大部分人都是右手灵活,所以变成,必须要用不如右手麻利的左手横扫。
「上着をも与えなさい」なんて、もっと困りますよ。
“连外衣也由他拿去”更加让人为难。
それは聖書で認められている権利なんですから、いやそれは受け取れません、という話になります。
因为是圣经认可的权力,所以会说这可不能拿。
もし受け取ってしまったら、自分が訴えられますからね。
因为要是拿了的话,自己也会被告的。
「一緒に二ミリオン行きなさい」というのもそうですよね。
“就同他走二里”也是一样。
命令できるのは一ミリオンまでなんですから、それ以上になったら法律違反の命令をしたことになってしまいます。
因为可以命令的是一公里,超过的话就是下了违法的命令了。
そんなことをして相手を困らせろと言っているのではないんですね。
并不是说要这么做让对方为难。
人を憎まず、相手を受け入れなさい。
而是不厌恶人,要接纳人。
イエス様がとにかく言いたいことはこれなんです。
总之耶稣想说的是这个。
だから最後で、今までとちょっと違うことが言われていますよね。
因此最后,说了和目前为止有点不一样的话。
「求める者には与えなさい。あなたから借りようとする者に、背を向けてはならない」。
“有求你的,就给他;有向你借贷的,不可推辞。”
相手を受け入れなさいっていうことですよね。
要接纳对方的意思。
だから本当は今日の話は、この最後の言葉だけでもいいんですよ。
因此今天真正要说的,就最后的话也可以。
でも、私たちが頑固で人を受け入れないから、イエス様は今日、ここまで過激なことを言わなくてはいけなかったんですね。

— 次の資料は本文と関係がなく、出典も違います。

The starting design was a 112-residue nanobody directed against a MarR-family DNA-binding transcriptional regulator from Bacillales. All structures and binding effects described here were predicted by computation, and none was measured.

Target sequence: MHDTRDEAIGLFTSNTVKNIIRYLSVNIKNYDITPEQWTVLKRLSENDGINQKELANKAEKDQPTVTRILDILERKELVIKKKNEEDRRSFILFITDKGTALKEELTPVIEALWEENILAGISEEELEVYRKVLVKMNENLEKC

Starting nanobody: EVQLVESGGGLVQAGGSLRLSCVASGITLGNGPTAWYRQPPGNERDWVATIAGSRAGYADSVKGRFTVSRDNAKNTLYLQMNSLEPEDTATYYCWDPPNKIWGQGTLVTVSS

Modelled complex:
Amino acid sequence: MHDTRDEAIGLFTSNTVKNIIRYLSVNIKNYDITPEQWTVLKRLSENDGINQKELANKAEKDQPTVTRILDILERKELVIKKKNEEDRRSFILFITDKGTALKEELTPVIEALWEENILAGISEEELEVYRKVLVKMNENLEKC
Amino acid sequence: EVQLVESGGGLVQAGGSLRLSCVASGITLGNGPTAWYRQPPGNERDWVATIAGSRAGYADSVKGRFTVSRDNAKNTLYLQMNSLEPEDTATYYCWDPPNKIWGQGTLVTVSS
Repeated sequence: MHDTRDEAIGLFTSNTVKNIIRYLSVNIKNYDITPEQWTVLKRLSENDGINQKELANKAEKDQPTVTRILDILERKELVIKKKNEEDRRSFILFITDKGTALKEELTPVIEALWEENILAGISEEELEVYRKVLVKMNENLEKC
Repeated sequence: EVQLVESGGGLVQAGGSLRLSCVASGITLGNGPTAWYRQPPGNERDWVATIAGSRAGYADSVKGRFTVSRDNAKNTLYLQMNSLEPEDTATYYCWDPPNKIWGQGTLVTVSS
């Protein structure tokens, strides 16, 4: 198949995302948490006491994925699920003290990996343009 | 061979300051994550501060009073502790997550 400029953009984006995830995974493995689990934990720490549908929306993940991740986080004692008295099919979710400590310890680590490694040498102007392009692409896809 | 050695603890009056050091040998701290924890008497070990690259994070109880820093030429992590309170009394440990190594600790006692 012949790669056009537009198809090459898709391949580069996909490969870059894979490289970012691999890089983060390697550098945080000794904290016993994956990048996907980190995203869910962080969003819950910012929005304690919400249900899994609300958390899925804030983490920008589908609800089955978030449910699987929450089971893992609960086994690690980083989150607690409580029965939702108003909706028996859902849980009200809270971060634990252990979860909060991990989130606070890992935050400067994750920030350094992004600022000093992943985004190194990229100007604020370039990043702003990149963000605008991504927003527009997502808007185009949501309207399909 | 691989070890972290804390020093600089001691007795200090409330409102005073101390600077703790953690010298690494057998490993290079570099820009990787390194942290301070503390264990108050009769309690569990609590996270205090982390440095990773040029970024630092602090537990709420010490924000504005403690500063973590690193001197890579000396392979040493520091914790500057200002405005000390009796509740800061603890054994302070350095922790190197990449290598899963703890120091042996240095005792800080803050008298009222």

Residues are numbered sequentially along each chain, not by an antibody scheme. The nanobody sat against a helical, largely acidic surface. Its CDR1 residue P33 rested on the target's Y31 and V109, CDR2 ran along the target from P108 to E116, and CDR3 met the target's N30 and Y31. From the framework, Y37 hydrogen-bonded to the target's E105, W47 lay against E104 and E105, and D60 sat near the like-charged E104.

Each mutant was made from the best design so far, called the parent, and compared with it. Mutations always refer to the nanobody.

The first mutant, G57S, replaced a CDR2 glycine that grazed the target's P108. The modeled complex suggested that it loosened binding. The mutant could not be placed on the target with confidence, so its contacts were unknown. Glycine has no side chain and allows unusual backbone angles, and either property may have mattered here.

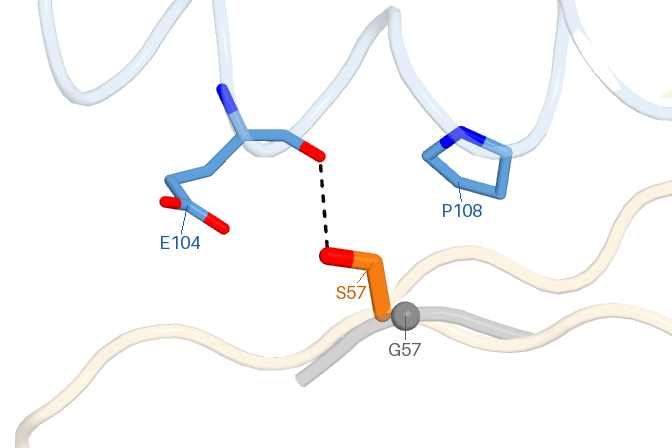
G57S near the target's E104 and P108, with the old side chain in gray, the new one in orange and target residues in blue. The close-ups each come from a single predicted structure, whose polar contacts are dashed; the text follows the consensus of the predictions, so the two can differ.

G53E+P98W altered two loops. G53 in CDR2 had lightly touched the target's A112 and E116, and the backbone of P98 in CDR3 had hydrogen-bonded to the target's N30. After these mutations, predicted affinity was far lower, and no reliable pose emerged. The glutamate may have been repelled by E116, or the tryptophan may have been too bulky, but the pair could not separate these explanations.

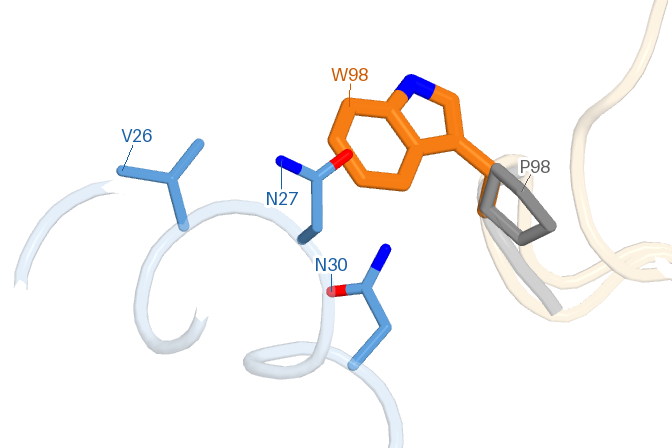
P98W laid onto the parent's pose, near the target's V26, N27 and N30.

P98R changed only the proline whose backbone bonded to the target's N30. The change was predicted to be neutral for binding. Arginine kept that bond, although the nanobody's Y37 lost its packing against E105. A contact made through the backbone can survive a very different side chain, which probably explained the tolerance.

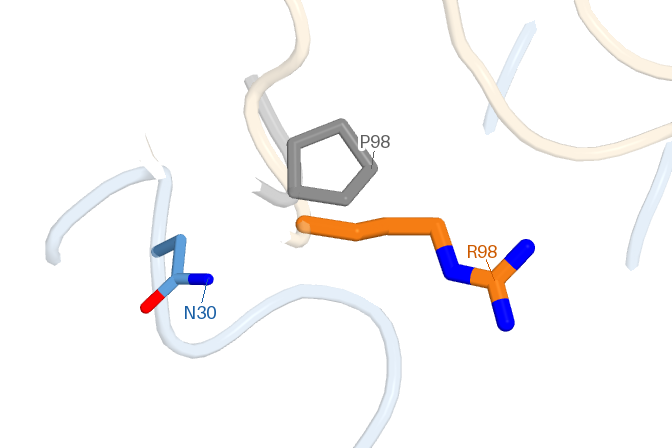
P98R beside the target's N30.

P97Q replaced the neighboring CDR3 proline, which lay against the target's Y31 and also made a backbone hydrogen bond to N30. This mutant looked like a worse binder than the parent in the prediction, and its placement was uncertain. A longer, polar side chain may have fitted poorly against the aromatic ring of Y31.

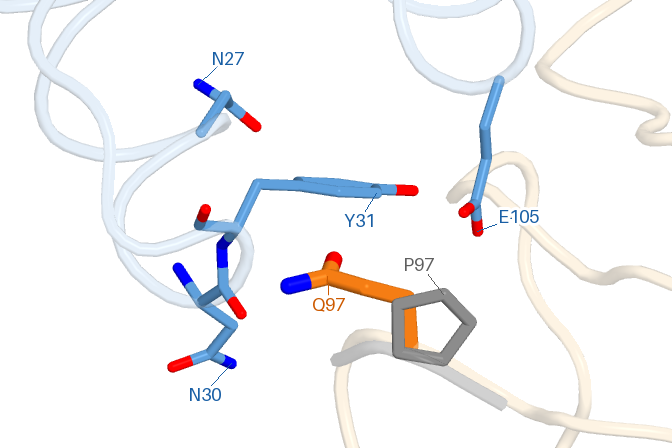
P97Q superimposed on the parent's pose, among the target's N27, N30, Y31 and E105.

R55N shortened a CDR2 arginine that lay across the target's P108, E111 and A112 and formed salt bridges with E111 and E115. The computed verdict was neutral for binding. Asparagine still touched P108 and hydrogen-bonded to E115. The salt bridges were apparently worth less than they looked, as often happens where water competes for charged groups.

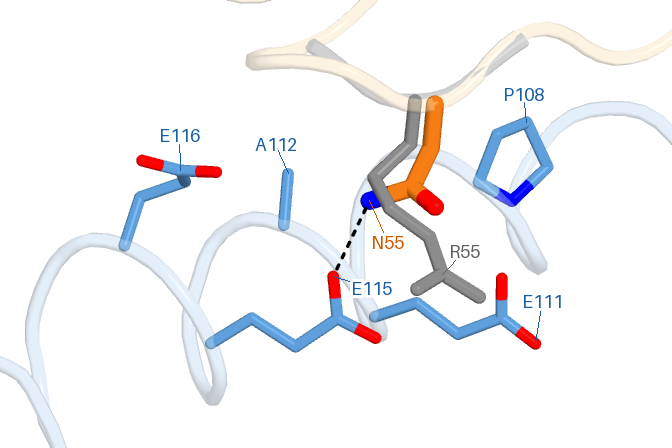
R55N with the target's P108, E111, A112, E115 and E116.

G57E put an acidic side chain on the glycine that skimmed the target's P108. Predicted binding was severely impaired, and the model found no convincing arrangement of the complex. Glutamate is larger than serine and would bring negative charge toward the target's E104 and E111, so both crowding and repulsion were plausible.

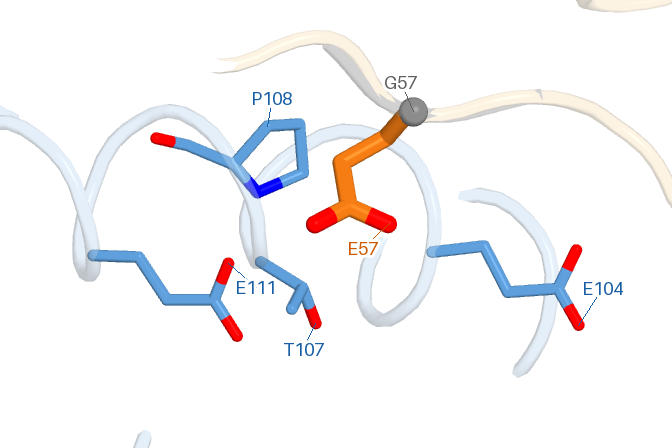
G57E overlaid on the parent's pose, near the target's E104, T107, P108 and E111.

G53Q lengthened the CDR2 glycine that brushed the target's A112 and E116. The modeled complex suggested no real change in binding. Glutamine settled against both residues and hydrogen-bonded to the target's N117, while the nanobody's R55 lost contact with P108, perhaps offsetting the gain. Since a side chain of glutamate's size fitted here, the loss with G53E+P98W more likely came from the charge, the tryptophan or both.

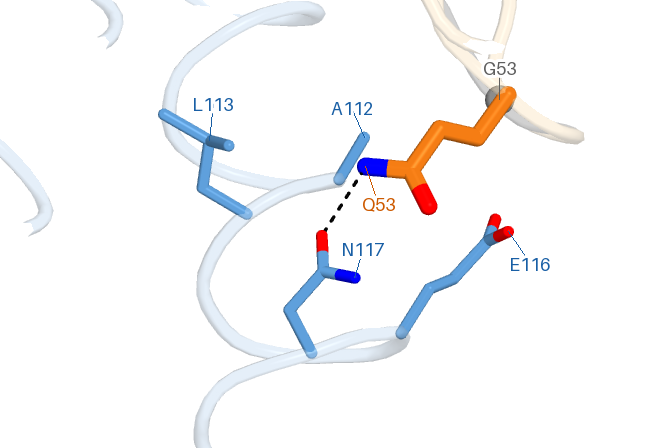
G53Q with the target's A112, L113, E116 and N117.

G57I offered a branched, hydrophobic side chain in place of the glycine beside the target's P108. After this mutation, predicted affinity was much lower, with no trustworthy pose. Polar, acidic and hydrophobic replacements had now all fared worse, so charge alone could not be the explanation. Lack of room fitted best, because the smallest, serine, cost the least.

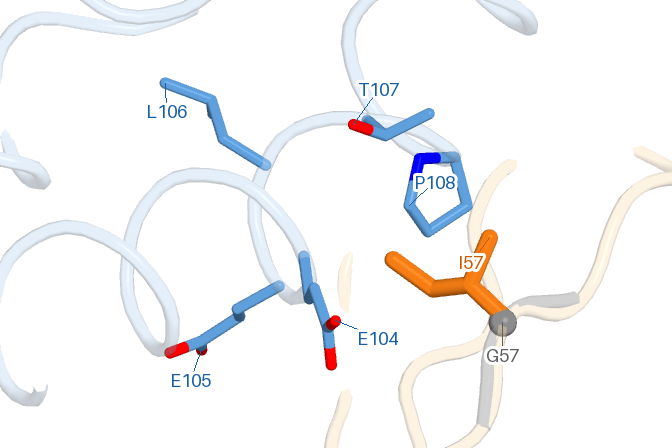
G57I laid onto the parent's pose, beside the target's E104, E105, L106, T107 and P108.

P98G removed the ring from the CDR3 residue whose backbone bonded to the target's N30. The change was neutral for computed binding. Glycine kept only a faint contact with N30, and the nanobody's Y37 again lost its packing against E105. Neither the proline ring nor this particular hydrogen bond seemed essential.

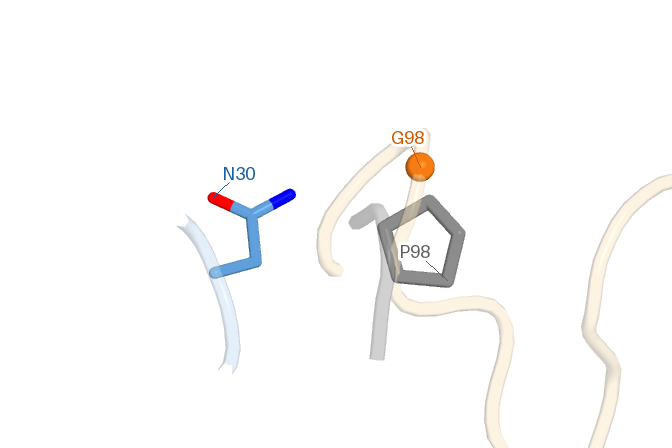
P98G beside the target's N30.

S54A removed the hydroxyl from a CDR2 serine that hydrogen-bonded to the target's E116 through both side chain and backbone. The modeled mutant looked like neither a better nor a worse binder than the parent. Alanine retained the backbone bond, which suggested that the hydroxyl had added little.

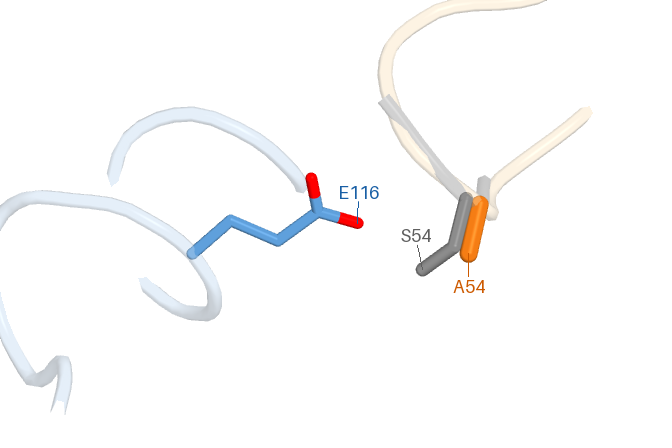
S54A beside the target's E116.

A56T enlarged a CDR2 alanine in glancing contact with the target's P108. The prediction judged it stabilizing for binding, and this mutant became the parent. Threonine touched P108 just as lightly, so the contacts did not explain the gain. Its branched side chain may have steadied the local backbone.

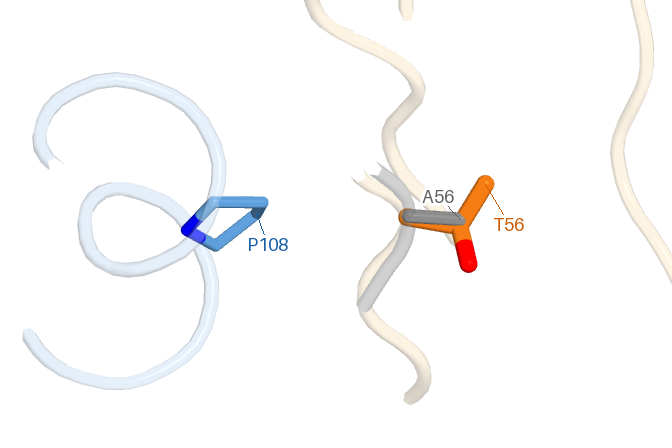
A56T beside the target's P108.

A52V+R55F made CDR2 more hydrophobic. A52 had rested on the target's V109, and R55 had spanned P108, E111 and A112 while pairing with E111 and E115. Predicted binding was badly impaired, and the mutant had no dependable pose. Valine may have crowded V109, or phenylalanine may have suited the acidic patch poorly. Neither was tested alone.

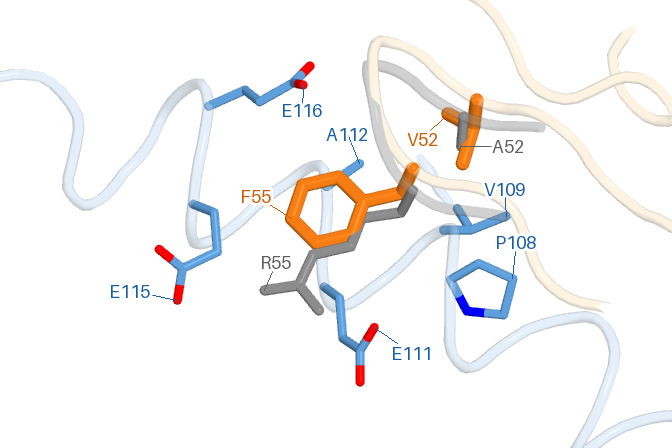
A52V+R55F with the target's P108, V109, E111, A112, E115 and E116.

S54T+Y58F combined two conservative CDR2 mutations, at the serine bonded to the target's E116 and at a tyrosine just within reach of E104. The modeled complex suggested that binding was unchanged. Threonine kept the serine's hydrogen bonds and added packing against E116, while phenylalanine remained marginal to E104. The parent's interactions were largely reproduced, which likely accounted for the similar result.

但是,因为我们顽固不接受他人,所以耶稣今天必须要说如此过度的话。
最初の方で、「悪人に手向かってはならない」って言われていましたけれども、悪人じゃないんですよね。
最初说“不要与恶人作对”,其实并不真的是恶人。
私たちが自分を誇っていて、自分を主張しているから、相手が悪人になってしまう。
因为我们夸耀自己,主张自己的意见,所以对方就变成了恶人。
それも、私たちは自分の権利ばかり主張して、自己主張ばかりしている。
这也是我们尽伸张自己的权力,一个劲地贯穿自我主张。
イエス様の目に、私たちはそう映っているんです。
我们在耶稣眼里是这样的。
イエス様は、そのような私たちに話したんです。
耶稣对这样的我们说:
人を憎まず、相手を受け入れなさい。
不要憎恶人,要接受对方。
これ、やっていきましょう。
让我们一起这样做吧。
イエス様が言っているんだから。
因为耶稣说的。
だってもし、イエス様が自分の権利を主張して、罪もないのに十字架にかかりたくないって言ったら、私たちどうなりますか。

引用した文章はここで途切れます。